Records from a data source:
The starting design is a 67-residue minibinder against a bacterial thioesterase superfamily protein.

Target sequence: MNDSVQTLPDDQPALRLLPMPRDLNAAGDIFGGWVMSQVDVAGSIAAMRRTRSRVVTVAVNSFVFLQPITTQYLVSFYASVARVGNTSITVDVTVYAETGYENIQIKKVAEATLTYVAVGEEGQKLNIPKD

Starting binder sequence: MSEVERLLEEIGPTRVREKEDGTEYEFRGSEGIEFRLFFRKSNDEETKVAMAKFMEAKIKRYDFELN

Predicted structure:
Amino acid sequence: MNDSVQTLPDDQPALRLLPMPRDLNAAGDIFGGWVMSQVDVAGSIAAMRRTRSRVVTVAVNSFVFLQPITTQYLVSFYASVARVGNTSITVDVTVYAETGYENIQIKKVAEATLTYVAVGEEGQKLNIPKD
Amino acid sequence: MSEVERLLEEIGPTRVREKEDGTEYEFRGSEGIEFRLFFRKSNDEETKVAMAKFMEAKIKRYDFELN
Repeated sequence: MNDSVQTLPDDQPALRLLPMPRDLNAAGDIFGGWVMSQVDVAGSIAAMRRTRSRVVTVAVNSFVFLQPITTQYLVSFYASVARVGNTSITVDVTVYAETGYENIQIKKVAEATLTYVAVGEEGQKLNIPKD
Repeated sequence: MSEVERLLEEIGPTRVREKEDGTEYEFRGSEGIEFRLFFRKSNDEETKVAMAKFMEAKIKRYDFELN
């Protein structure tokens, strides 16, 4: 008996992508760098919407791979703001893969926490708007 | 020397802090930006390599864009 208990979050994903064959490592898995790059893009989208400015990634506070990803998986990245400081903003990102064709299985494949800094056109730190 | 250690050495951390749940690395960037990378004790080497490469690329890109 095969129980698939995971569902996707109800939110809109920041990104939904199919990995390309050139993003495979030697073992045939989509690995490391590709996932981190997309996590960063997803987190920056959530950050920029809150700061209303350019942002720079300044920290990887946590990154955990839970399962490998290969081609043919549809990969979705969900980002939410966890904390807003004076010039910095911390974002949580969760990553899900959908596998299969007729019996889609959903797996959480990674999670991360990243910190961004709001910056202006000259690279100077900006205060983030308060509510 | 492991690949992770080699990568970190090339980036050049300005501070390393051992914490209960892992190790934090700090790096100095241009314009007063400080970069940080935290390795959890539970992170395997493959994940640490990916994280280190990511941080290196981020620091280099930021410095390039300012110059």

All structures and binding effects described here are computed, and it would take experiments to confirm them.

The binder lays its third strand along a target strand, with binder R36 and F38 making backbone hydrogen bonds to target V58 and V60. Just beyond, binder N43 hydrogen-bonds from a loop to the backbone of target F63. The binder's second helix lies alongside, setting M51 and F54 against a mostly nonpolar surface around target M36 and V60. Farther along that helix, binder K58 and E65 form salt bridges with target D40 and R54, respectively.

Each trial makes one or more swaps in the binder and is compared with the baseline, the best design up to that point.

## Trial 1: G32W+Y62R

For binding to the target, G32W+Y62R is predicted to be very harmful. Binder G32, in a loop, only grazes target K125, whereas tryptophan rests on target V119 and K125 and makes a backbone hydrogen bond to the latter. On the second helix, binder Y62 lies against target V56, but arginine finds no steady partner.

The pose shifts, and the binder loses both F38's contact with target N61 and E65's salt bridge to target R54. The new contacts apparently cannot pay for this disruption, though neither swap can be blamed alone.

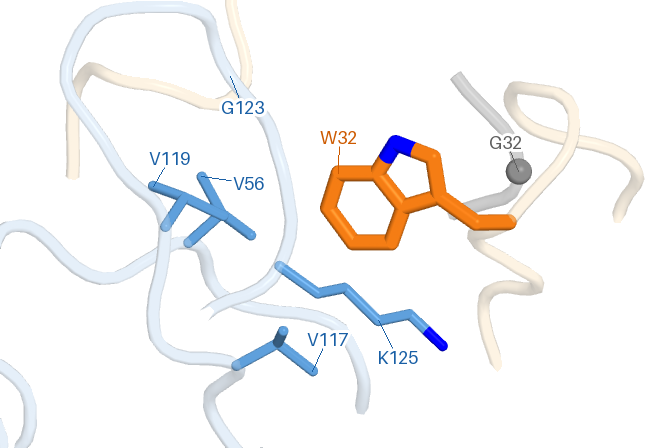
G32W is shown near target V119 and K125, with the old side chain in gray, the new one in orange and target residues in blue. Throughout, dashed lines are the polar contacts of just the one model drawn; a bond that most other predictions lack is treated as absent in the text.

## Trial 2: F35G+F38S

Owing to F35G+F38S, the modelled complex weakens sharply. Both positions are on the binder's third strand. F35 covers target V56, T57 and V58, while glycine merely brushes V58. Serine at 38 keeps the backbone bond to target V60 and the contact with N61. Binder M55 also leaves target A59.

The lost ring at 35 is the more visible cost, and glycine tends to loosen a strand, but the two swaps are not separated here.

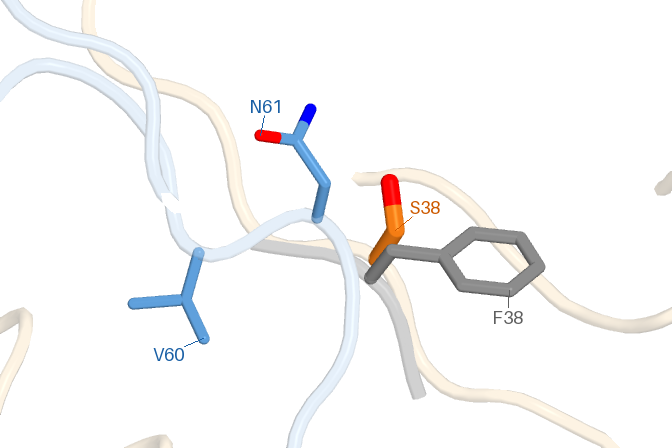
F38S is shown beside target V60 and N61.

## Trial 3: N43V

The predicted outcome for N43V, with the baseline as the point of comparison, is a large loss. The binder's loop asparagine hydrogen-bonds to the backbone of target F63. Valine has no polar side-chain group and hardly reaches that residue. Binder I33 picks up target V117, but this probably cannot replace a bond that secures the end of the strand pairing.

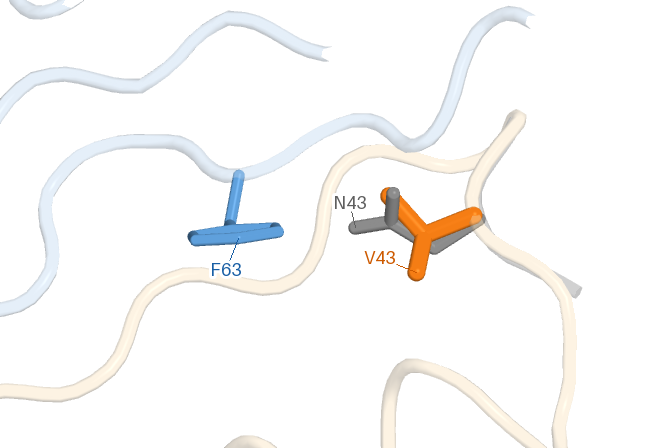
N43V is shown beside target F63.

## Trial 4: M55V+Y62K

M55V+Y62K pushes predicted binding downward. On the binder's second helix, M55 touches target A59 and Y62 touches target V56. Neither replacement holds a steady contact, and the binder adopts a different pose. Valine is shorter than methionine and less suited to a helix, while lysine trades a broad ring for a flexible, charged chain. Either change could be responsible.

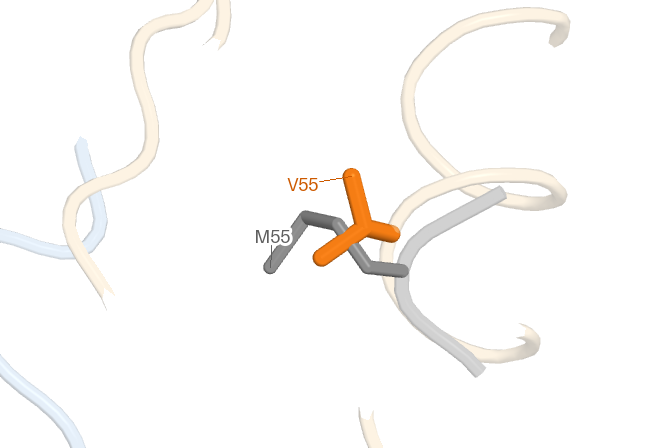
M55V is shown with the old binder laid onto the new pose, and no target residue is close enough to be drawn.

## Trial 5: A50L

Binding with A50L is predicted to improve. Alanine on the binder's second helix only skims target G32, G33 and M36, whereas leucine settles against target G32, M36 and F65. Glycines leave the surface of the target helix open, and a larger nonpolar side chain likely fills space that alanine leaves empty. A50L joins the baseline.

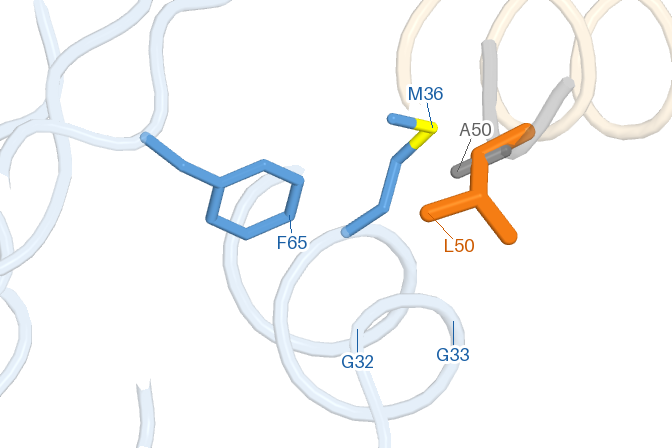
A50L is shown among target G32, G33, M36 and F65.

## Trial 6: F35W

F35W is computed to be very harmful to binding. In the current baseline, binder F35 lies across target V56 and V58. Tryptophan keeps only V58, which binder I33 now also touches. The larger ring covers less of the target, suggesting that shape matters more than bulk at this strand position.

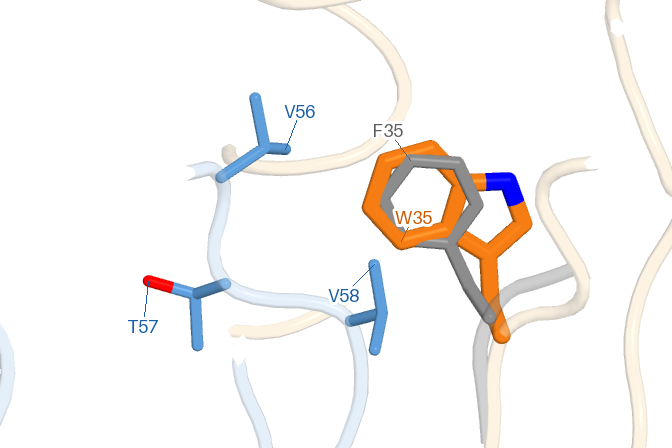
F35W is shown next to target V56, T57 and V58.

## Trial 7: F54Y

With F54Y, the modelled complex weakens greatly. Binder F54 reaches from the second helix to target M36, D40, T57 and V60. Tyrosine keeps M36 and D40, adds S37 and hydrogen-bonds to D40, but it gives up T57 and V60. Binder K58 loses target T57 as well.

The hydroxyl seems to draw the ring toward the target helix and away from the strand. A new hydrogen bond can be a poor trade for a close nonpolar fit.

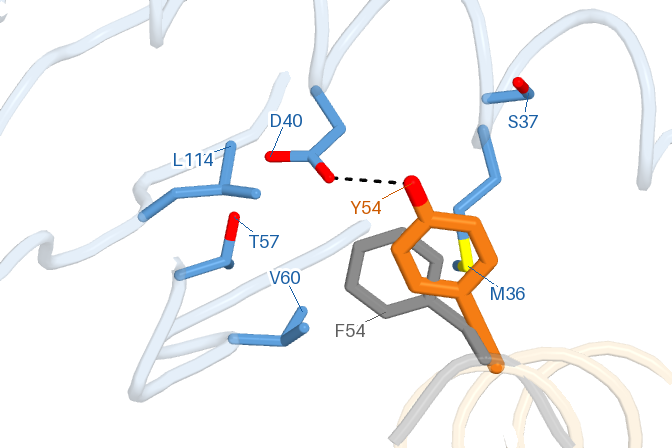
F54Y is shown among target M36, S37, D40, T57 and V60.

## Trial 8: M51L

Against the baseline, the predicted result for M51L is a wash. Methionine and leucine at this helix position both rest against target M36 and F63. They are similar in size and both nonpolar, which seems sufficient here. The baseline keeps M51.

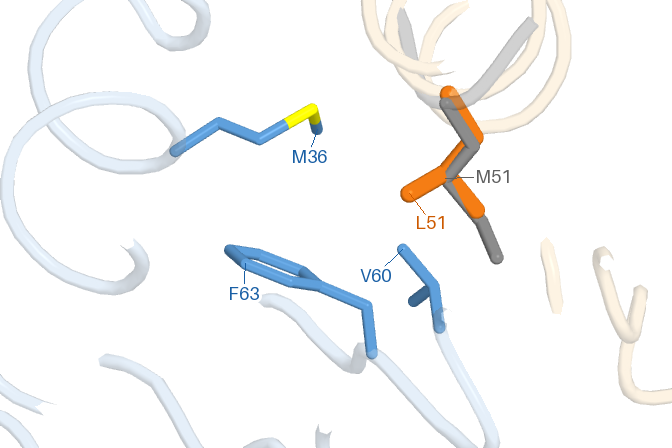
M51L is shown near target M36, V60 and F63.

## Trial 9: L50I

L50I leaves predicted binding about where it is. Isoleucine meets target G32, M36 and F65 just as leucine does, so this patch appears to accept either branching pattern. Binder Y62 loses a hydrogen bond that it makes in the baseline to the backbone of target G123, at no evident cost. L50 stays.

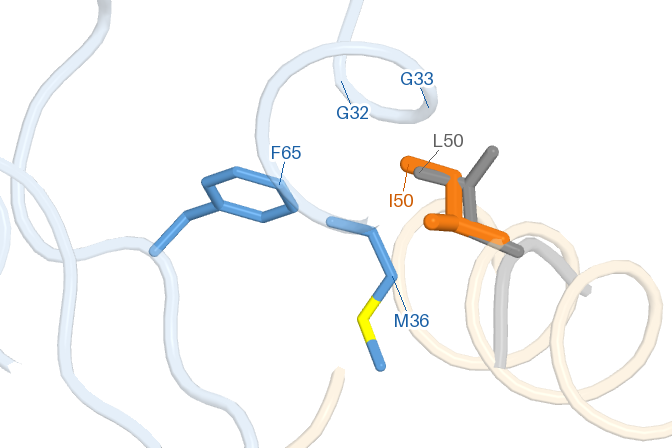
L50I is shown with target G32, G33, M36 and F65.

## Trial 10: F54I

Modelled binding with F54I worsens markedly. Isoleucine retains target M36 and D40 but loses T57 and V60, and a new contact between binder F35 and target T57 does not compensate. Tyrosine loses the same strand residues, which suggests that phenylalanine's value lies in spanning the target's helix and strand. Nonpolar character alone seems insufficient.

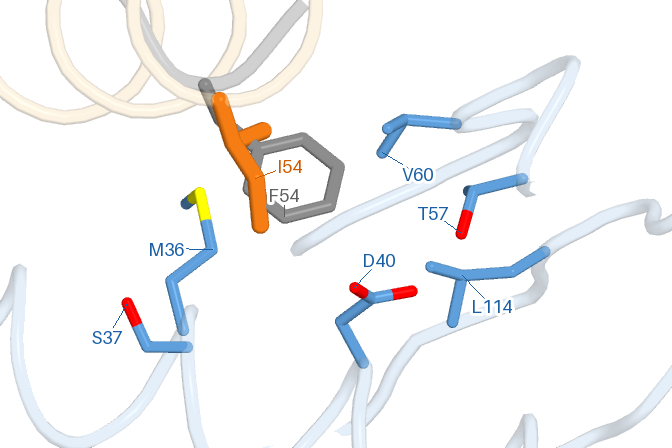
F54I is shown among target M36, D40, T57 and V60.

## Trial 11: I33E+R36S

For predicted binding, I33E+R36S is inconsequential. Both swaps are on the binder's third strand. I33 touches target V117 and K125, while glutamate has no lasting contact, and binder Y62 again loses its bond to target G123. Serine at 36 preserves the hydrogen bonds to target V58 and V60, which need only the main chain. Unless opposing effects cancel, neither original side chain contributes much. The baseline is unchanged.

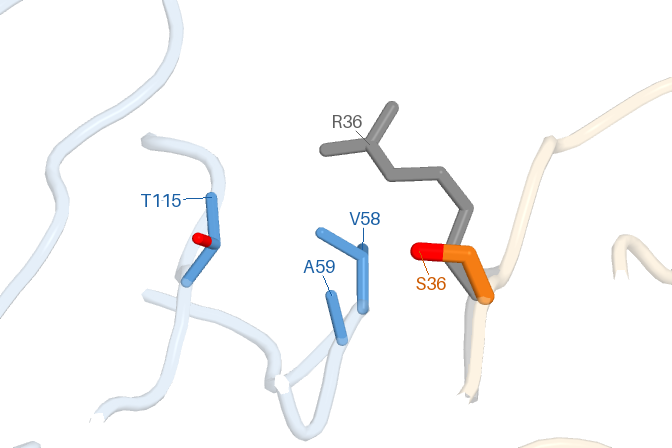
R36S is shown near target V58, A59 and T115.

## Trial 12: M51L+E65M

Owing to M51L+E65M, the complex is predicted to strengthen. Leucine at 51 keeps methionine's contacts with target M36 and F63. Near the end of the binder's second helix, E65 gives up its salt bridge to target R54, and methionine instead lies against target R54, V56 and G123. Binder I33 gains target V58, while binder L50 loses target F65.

*Task*
The entries need to be restated exactly, and their pictures left out.

*Answer space*
The starting design is a 67-residue minibinder against a bacterial thioesterase superfamily protein.

Target sequence: MNDSVQTLPDDQPALRLLPMPRDLNAAGDIFGGWVMSQVDVAGSIAAMRRTRSRVVTVAVNSFVFLQPITTQYLVSFYASVARVGNTSITVDVTVYAETGYENIQIKKVAEATLTYVAVGEEGQKLNIPKD

Starting binder sequence: MSEVERLLEEIGPTRVREKEDGTEYEFRGSEGIEFRLFFRKSNDEETKVAMAKFMEAKIKRYDFELN

Predicted structure:
Amino acid sequence: MNDSVQTLPDDQPALRLLPMPRDLNAAGDIFGGWVMSQVDVAGSIAAMRRTRSRVVTVAVNSFVFLQPITTQYLVSFYASVARVGNTSITVDVTVYAETGYENIQIKKVAEATLTYVAVGEEGQKLNIPKD
Amino acid sequence: MSEVERLLEEIGPTRVREKEDGTEYEFRGSEGIEFRLFFRKSNDEETKVAMAKFMEAKIKRYDFELN
Repeated sequence: MNDSVQTLPDDQPALRLLPMPRDLNAAGDIFGGWVMSQVDVAGSIAAMRRTRSRVVTVAVNSFVFLQPITTQYLVSFYASVARVGNTSITVDVTVYAETGYENIQIKKVAEATLTYVAVGEEGQKLNIPKD
Repeated sequence: MSEVERLLEEIGPTRVREKEDGTEYEFRGSEGIEFRLFFRKSNDEETKVAMAKFMEAKIKRYDFELN
């Protein structure tokens, strides 16, 4: 008996992508760098919407791979703001893969926490708007 | 020397802090930006390599864009 208990979050994903064959490592898995790059893009989208400015990634506070990803998986990245400081903003990102064709299985494949800094056109730190 | 250690050495951390749940690395960037990378004790080497490469690329890109 095969129980698939995971569902996707109800939110809109920041990104939904199919990995390309050139993003495979030697073992045939989509690995490391590709996932981190997309996590960063997803987190920056959530950050920029809150700061209303350019942002720079300044920290990887946590990154955990839970399962490998290969081609043919549809990969979705969900980002939410966890904390807003004076010039910095911390974002949580969760990553899900959908596998299969007729019996889609959903797996959480990674999670991360990243910190961004709001910056202006000259690279100077900006205060983030308060509510 | 492991690949992770080699990568970190090339980036050049300005501070390393051992914490209960892992190790934090700090790096100095241009314009007063400080970069940080935290390795959890539970992170395997493959994940640490990916994280280190990511941080290196981020620091280099930021410095390039300012110059």

All structures and binding effects described here are computed, and it would take experiments to confirm them.

The binder lays its third strand along a target strand, with binder R36 and F38 making backbone hydrogen bonds to target V58 and V60. Just beyond, binder N43 hydrogen-bonds from a loop to the backbone of target F63. The binder's second helix lies alongside, setting M51 and F54 against a mostly nonpolar surface around target M36 and V60. Farther along that helix, binder K58 and E65 form salt bridges with target D40 and R54, respectively.

Each trial makes one or more swaps in the binder and is compared with the baseline, the best design up to that point.

## Trial 1: G32W+Y62R

For binding to the target, G32W+Y62R is predicted to be very harmful. Binder G32, in a loop, only grazes target K125, whereas tryptophan rests on target V119 and K125 and makes a backbone hydrogen bond to the latter. On the second helix, binder Y62 lies against target V56, but arginine finds no steady partner.

The pose shifts, and the binder loses both F38's contact with target N61 and E65's salt bridge to target R54. The new contacts apparently cannot pay for this disruption, though neither swap can be blamed alone.

G32W is shown near target V119 and K125, with the old side chain in gray, the new one in orange and target residues in blue. Throughout, dashed lines are the polar contacts of just the one model drawn; a bond that most other predictions lack is treated as absent in the text.

## Trial 2: F35G+F38S

Owing to F35G+F38S, the modelled complex weakens sharply. Both positions are on the binder's third strand. F35 covers target V56, T57 and V58, while glycine merely brushes V58. Serine at 38 keeps the backbone bond to target V60 and the contact with N61. Binder M55 also leaves target A59.

The lost ring at 35 is the more visible cost, and glycine tends to loosen a strand, but the two swaps are not separated here.

F38S is shown beside target V60 and N61.

## Trial 3: N43V

The predicted outcome for N43V, with the baseline as the point of comparison, is a large loss. The binder's loop asparagine hydrogen-bonds to the backbone of target F63. Valine has no polar side-chain group and hardly reaches that residue. Binder I33 picks up target V117, but this probably cannot replace a bond that secures the end of the strand pairing.

N43V is shown beside target F63.

## Trial 4: M55V+Y62K

M55V+Y62K pushes predicted binding downward. On the binder's second helix, M55 touches target A59 and Y62 touches target V56. Neither replacement holds a steady contact, and the binder adopts a different pose. Valine is shorter than methionine and less suited to a helix, while lysine trades a broad ring for a flexible, charged chain. Either change could be responsible.

M55V is shown with the old binder laid onto the new pose, and no target residue is close enough to be drawn.

## Trial 5: A50L

Binding with A50L is predicted to improve. Alanine on the binder's second helix only skims target G32, G33 and M36, whereas leucine settles against target G32, M36 and F65. Glycines leave the surface of the target helix open, and a larger nonpolar side chain likely fills space that alanine leaves empty. A50L joins the baseline.

A50L is shown among target G32, G33, M36 and F65.

## Trial 6: F35W

F35W is computed to be very harmful to binding. In the current baseline, binder F35 lies across target V56 and V58. Tryptophan keeps only V58, which binder I33 now also touches. The larger ring covers less of the target, suggesting that shape matters more than bulk at this strand position.

F35W is shown next to target V56, T57 and V58.

## Trial 7: F54Y

With F54Y, the modelled complex weakens greatly. Binder F54 reaches from the second helix to target M36, D40, T57 and V60. Tyrosine keeps M36 and D40, adds S37 and hydrogen-bonds to D40, but it gives up T57 and V60. Binder K58 loses target T57 as well.

The hydroxyl seems to draw the ring toward the target helix and away from the strand. A new hydrogen bond can be a poor trade for a close nonpolar fit.

F54Y is shown among target M36, S37, D40, T57 and V60.

## Trial 8: M51L

Against the baseline, the predicted result for M51L is a wash. Methionine and leucine at this helix position both rest against target M36 and F63. They are similar in size and both nonpolar, which seems sufficient here. The baseline keeps M51.

M51L is shown near target M36, V60 and F63.

## Trial 9: L50I

L50I leaves predicted binding about where it is. Isoleucine meets target G32, M36 and F65 just as leucine does, so this patch appears to accept either branching pattern. Binder Y62 loses a hydrogen bond that it makes in the baseline to the backbone of target G123, at no evident cost. L50 stays.

L50I is shown with target G32, G33, M36 and F65.

## Trial 10: F54I

Modelled binding with F54I worsens markedly. Isoleucine retains target M36 and D40 but loses T57 and V60, and a new contact between binder F35 and target T57 does not compensate. Tyrosine loses the same strand residues, which suggests that phenylalanine's value lies in spanning the target's helix and strand. Nonpolar character alone seems insufficient.

F54I is shown among target M36, D40, T57 and V60.

## Trial 11: I33E+R36S

For predicted binding, I33E+R36S is inconsequential. Both swaps are on the binder's third strand. I33 touches target V117 and K125, while glutamate has no lasting contact, and binder Y62 again loses its bond to target G123. Serine at 36 preserves the hydrogen bonds to target V58 and V60, which need only the main chain. Unless opposing effects cancel, neither original side chain contributes much. The baseline is unchanged.

R36S is shown near target V58, A59 and T115.

## Trial 12: M51L+E65M

Owing to M51L+E65M, the complex is predicted to strengthen. Leucine at 51 keeps methionine's contacts with target M36 and F63. Near the end of the binder's second helix, E65 gives up its salt bridge to target R54, and methionine instead lies against target R54, V56 and G123. Binder I33 gains target V58, while binder L50 loses target F65.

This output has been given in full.